A demand note is payable whenever the payee demands payment. A time note, on the other hand, is payable at some future time, on a definite date named in the instrument. Unless a note is payable in installments, the principal (face value) of the note plus interest must be paid on the date that it is due. In an installment note, the principal together with interest on the unpaid balance is payable in installments (series of payments) at specified times.

A certificate of deposit is an acknowledgment by a bank of the receipt of money and promise to pay the money back on the due date, usually with interest.

In addition to drawers of drafts and checks, makers of notes, and payees of both types of instruments, there are other parties to commercial paper. They are the bearer, the holder, the holder in due course, the endorser, the endorsee, and the acceptor.

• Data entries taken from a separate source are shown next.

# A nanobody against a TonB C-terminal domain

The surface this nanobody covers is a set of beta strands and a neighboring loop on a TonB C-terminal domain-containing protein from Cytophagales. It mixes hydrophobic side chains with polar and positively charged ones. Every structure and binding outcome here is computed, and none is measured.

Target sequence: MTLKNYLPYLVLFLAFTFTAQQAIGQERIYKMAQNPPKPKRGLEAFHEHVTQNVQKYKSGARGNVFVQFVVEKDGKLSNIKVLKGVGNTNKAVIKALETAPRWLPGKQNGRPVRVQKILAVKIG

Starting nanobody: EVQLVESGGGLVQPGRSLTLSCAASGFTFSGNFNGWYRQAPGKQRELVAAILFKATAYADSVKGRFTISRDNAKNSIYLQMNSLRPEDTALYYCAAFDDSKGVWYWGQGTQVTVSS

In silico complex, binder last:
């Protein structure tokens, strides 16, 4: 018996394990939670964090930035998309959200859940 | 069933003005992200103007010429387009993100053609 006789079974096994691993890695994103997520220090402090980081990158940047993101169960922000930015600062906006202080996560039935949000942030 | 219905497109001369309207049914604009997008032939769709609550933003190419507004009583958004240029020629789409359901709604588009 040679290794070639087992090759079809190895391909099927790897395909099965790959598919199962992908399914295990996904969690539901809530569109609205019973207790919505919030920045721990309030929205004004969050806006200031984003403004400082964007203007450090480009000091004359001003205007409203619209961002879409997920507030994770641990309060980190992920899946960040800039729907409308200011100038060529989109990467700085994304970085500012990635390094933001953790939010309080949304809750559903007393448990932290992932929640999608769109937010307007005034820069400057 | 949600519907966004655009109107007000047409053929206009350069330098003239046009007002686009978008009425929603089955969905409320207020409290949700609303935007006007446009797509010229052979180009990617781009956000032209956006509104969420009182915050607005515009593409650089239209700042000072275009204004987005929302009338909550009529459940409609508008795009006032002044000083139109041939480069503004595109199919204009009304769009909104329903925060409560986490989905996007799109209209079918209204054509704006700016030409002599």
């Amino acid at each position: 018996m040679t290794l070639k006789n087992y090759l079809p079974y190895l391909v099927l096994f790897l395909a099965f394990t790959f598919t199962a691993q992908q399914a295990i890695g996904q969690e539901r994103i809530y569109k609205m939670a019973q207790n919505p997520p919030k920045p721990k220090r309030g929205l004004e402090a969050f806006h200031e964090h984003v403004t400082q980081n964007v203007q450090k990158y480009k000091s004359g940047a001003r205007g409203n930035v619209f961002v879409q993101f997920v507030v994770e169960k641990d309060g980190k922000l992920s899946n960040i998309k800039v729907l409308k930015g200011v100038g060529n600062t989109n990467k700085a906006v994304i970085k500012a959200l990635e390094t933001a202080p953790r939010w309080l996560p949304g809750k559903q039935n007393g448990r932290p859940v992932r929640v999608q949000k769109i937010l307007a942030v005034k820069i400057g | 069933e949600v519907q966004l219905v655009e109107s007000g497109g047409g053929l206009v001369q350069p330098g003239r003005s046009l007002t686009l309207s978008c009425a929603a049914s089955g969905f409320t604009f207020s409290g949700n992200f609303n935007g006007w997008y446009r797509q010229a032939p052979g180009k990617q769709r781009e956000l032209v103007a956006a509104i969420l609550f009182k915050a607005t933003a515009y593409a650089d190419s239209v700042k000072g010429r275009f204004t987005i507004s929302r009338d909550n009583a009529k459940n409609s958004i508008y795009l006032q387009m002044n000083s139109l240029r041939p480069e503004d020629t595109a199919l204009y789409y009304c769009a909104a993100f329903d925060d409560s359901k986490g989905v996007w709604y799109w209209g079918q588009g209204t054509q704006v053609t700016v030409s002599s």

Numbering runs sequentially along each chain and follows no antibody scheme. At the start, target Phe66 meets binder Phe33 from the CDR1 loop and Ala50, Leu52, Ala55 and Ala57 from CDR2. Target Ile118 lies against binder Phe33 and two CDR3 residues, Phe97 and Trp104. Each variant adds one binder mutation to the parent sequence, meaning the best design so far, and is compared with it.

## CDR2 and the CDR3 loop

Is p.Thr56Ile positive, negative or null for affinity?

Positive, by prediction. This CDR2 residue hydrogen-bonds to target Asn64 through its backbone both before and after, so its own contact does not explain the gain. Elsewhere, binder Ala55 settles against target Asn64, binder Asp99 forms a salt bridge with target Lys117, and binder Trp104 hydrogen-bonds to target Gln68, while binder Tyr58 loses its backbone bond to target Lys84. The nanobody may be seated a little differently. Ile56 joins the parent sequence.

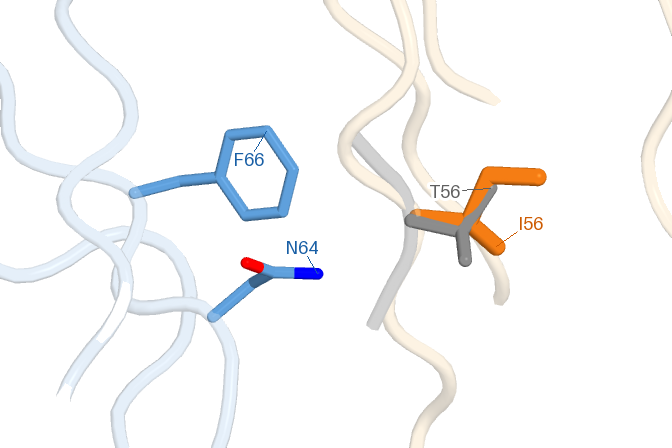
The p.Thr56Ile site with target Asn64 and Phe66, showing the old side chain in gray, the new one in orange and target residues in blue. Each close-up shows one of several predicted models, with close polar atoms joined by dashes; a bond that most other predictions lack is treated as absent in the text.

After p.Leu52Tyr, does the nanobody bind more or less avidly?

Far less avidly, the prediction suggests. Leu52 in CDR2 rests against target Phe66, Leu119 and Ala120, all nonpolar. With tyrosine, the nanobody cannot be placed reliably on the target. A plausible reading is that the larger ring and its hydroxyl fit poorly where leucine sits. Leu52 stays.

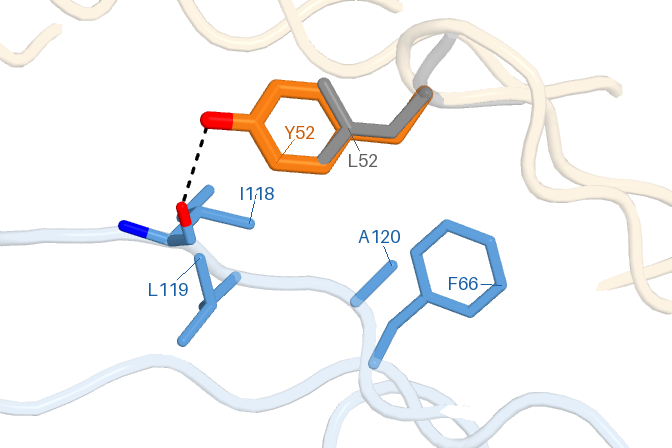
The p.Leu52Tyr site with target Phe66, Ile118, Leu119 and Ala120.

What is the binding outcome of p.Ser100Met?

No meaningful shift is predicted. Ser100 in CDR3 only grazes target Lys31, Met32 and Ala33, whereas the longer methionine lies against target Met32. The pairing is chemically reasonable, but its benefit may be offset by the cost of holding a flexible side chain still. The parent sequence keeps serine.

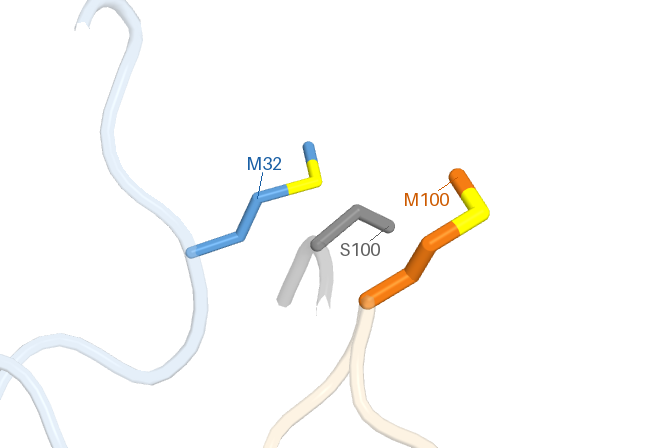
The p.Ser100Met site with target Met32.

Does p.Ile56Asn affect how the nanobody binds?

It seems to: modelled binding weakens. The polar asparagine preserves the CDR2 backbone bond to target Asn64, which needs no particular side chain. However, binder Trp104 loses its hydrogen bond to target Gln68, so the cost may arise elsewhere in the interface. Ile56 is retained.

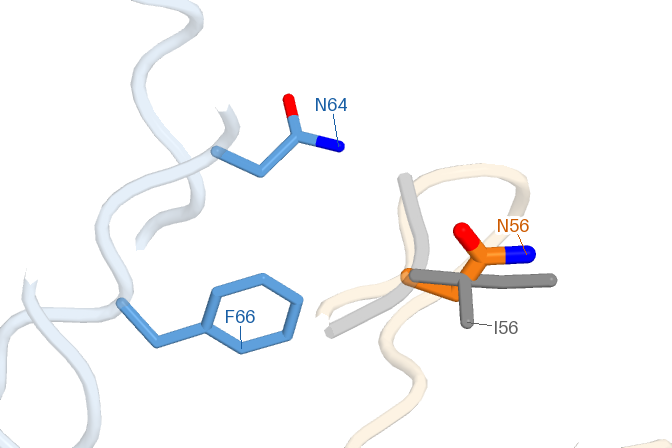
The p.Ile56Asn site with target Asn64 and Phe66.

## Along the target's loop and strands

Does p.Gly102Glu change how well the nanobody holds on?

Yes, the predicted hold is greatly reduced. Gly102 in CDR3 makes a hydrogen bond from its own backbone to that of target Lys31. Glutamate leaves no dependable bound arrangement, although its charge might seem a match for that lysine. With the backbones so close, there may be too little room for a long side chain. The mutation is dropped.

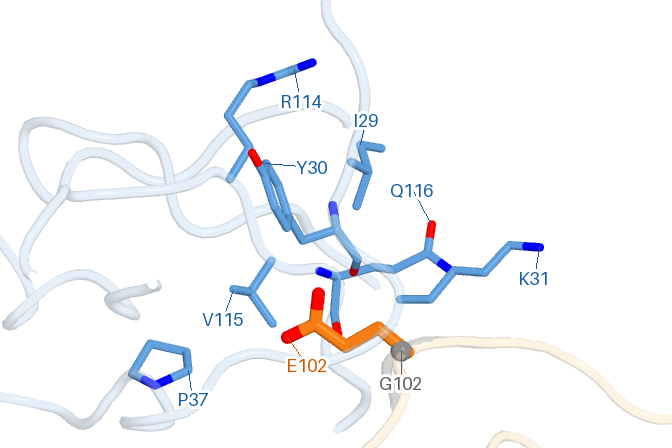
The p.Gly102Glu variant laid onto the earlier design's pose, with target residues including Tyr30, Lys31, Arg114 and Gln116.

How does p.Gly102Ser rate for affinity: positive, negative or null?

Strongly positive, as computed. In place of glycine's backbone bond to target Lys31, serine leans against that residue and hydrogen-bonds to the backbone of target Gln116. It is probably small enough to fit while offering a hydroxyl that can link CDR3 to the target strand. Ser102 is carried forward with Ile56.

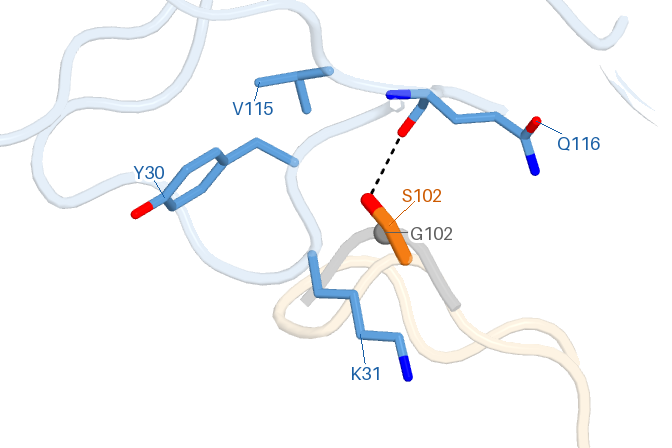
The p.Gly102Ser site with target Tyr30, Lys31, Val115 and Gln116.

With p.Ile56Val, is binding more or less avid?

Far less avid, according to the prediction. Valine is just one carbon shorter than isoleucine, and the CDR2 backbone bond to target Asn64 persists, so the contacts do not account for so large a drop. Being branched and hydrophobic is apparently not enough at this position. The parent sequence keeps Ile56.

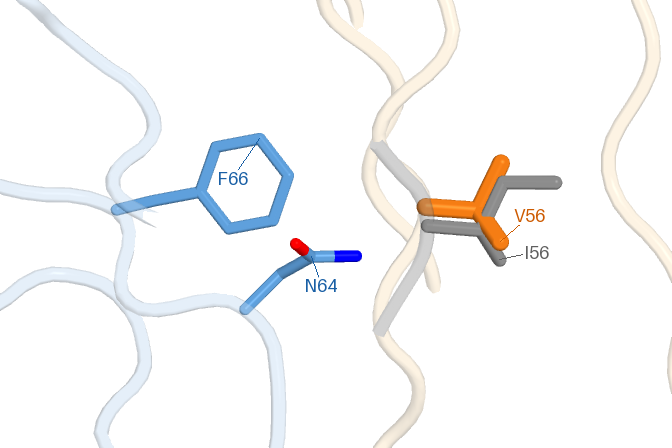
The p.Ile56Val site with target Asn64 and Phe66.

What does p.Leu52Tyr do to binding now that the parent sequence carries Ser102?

A bearer is a person who is in possession of a negotiable instrument that is payable to bearer or to cash. A person who is in possession of an instrument that has been indorsed in blank (by the payee's signature alone) is also a bearer. A holder is a person who is in possession of a negotiable instrument that is issued or indorsed to that person's order or to bearer. One who is a bearer is always a holder; however, one who is a holder may or may not be a bearer. A holder in due course is a holder of a negotiable instrument who is treated as favored and is given immunity from certain defenses.

An endorser is a person who indorses a negotiable instrument. This is done in most cases by signing one's name on the back of the paper.

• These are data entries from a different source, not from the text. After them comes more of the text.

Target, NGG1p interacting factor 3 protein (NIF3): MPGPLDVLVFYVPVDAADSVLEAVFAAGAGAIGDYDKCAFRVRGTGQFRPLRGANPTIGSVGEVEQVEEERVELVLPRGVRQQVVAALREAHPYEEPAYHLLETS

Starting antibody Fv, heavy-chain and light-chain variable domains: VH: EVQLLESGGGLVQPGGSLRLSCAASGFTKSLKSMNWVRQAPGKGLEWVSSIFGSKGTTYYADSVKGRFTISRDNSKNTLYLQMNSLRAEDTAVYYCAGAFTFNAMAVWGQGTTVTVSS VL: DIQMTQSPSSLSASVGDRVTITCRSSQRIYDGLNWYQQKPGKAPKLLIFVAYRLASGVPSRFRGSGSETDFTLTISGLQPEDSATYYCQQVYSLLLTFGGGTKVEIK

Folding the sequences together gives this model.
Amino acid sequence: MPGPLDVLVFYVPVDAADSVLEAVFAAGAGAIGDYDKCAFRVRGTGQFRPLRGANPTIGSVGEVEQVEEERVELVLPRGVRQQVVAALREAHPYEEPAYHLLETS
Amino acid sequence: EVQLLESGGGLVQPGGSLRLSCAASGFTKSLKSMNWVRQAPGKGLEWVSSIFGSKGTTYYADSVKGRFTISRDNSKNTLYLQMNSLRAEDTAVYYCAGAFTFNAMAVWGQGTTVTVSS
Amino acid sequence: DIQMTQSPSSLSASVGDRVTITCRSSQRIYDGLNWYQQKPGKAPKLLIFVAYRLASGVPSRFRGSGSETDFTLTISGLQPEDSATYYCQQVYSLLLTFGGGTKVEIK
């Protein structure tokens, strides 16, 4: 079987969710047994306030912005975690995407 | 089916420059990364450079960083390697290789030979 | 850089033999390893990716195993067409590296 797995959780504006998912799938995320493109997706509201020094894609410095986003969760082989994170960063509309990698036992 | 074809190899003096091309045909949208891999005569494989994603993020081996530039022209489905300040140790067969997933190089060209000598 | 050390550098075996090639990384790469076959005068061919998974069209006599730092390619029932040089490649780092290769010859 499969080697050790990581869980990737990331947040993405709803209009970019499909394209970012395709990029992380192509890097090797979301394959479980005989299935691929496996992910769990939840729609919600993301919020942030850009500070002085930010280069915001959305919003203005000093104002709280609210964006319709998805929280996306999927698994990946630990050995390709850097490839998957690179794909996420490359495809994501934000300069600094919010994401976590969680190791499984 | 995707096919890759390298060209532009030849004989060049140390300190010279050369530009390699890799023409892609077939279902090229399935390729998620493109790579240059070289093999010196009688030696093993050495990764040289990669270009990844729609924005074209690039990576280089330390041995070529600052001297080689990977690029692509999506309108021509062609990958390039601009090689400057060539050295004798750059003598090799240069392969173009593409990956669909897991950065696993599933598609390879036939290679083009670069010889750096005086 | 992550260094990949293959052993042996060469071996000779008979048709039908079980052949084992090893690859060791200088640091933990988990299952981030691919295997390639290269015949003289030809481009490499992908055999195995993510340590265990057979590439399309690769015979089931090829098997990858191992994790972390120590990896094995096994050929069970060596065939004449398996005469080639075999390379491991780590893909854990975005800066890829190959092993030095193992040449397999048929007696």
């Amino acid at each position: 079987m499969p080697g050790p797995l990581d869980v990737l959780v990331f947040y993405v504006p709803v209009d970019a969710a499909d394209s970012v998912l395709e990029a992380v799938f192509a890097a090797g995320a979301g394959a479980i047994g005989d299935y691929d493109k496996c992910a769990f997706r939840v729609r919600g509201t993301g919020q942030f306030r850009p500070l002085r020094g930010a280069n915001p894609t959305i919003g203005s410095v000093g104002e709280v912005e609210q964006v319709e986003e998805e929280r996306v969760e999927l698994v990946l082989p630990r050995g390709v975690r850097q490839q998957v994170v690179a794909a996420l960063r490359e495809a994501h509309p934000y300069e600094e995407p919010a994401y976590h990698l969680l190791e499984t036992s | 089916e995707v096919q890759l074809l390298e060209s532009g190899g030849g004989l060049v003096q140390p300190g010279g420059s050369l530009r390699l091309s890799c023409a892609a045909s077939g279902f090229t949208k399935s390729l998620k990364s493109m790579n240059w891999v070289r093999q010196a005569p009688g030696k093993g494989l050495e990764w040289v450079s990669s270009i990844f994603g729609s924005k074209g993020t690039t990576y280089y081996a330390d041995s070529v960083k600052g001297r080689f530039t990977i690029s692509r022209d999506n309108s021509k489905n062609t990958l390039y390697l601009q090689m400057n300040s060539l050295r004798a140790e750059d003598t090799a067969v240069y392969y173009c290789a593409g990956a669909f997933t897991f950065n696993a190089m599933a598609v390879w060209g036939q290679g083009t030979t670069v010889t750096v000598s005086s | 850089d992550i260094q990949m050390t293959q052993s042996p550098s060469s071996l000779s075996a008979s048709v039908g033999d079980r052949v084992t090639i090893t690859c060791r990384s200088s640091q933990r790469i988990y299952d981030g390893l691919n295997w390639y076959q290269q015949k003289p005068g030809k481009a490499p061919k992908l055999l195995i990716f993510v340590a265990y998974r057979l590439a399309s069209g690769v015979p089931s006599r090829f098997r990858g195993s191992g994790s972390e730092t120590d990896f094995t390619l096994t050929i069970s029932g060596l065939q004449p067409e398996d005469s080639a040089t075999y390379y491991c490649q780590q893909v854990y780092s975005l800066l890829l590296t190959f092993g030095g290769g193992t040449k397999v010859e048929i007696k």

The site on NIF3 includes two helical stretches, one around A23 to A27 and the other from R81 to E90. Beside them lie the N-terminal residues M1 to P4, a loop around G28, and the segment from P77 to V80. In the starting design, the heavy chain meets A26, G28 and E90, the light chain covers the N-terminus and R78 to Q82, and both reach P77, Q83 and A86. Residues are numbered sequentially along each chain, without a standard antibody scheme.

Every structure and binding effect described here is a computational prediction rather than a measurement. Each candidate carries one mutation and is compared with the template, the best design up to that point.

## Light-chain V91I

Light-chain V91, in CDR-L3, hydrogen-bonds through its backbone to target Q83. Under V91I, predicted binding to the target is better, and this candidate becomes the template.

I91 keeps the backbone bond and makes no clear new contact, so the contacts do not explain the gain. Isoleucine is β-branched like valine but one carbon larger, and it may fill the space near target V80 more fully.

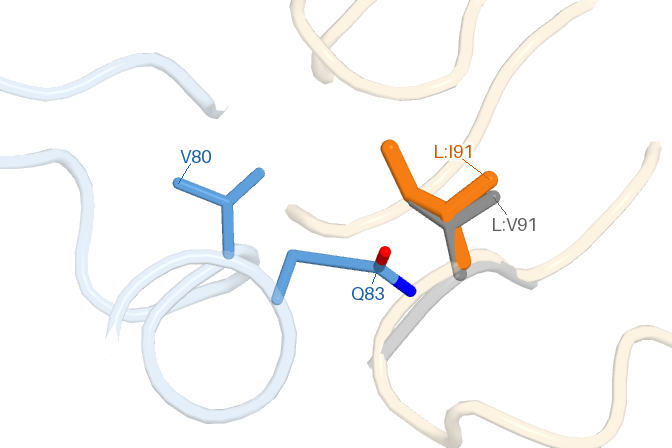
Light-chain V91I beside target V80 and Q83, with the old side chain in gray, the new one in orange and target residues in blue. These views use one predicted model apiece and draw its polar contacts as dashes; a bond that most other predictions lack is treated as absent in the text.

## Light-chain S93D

An endorsee is a person to whom a draft, note, or other negotiable instrument is transferred by endorsement. An acceptor is a drawee of a draft who has promised to honor the draft as presented by signing it on its face.

To be negotiable, an instrument must be signed by the maker or drawer, and must contain no conditions that might in any way affect its payment.

An instrument is conditional, and thus not negotiable, if it states that it is subject to any other agreement; paid only out of a particular fund; charged to a particular account. An instrument may state that it «arises out of» another agreement without being conditional.

In addition to being unconditional, a negotiable instrument must contain a promise to pay (as in a note) or an order to pay (as in a draft).

A negotiable instrument must be payable in a fixed (clearly known) amount of money even though it is to be paid with stated interest or by stated installments; with stated different rates of interest before and after default or a specified date; with a stated discount or addition, if paid before or after the date fixed for payment; with exchange or less exchange, whether at a fixed rate or at the current rate; or with costs of collection, an attorney's fee, or both upon default.